TASK TO COMPLETE:
The answer is the set of lines that include "phosphopantetheine", copied from the data below.

Saved data entries
· · ·
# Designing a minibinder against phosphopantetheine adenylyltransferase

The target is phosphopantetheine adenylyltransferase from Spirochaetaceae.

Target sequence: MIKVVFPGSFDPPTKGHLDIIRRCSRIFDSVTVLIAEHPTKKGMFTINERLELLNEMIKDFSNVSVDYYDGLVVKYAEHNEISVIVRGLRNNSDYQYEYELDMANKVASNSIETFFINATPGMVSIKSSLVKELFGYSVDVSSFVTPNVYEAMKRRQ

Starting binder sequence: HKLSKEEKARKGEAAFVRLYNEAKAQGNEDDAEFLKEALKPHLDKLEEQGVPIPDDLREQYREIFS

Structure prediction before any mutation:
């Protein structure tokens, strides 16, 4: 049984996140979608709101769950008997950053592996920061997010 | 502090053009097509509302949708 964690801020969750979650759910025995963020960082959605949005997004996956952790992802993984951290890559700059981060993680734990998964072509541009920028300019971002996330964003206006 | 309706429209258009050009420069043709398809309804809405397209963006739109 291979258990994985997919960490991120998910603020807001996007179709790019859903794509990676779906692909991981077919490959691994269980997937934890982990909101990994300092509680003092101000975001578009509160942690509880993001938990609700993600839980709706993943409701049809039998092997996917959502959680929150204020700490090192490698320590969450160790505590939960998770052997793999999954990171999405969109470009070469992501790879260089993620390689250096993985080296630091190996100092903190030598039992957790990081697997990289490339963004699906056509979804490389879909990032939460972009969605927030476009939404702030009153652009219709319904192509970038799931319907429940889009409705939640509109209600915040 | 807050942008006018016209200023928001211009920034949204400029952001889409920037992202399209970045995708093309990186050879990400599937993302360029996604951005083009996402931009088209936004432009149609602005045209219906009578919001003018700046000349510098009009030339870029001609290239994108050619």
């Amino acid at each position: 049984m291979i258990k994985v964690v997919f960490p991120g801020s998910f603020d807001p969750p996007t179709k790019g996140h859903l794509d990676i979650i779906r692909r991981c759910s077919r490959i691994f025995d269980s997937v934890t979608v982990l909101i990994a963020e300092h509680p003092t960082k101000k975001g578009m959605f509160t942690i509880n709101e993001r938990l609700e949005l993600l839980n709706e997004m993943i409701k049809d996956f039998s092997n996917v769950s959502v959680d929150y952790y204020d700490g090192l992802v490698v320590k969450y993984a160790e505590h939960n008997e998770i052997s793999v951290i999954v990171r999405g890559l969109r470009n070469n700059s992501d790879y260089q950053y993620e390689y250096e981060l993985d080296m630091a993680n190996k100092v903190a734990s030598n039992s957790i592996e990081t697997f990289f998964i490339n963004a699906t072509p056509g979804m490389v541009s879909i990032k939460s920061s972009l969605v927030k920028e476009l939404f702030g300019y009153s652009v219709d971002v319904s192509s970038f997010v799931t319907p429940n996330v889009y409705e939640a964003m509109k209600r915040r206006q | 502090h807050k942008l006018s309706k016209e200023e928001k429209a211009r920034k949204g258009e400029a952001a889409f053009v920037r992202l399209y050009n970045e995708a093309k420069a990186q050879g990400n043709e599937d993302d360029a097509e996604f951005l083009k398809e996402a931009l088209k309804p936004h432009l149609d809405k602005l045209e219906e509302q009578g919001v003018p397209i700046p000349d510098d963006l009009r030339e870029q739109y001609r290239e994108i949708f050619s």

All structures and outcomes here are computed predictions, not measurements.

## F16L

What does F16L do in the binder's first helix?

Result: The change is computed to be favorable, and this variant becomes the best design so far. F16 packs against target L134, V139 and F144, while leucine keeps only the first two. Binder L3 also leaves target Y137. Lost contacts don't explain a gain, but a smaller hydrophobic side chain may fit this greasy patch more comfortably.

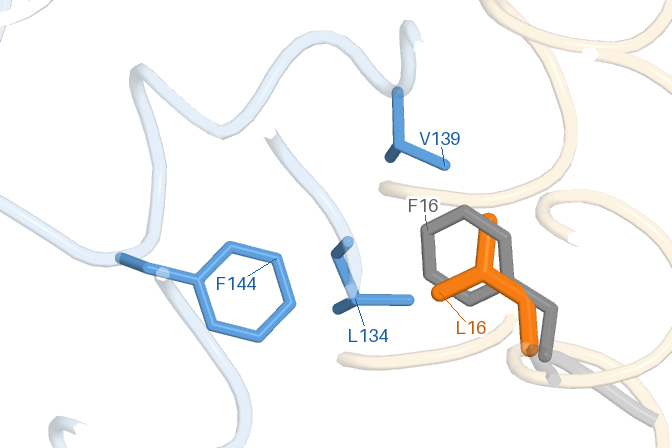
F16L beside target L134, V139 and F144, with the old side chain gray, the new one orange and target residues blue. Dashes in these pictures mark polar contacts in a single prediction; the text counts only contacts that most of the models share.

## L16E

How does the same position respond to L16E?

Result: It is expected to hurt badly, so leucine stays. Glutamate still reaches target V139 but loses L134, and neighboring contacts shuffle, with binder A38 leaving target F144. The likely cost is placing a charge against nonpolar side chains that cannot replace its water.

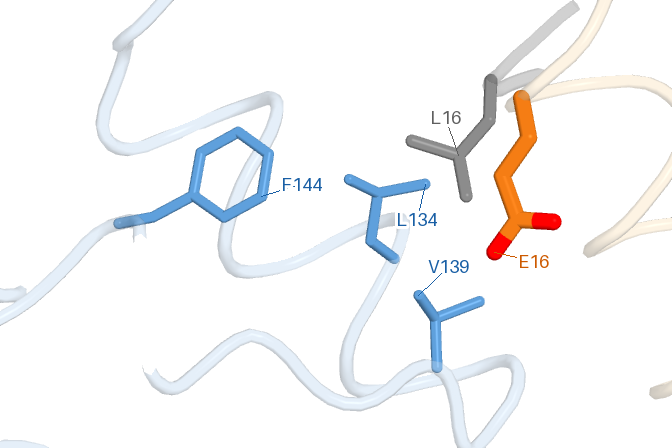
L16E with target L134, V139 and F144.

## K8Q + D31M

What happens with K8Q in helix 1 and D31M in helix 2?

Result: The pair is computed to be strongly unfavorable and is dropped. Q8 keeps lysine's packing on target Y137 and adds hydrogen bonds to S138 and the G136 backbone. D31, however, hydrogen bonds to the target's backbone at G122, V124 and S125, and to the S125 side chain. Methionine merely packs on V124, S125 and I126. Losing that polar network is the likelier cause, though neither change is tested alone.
· · ·
EXERCISE RESPONSE:
# Designing a minibinder against phosphopantetheine adenylyltransferase
The target is phosphopantetheine adenylyltransferase from Spirochaetaceae.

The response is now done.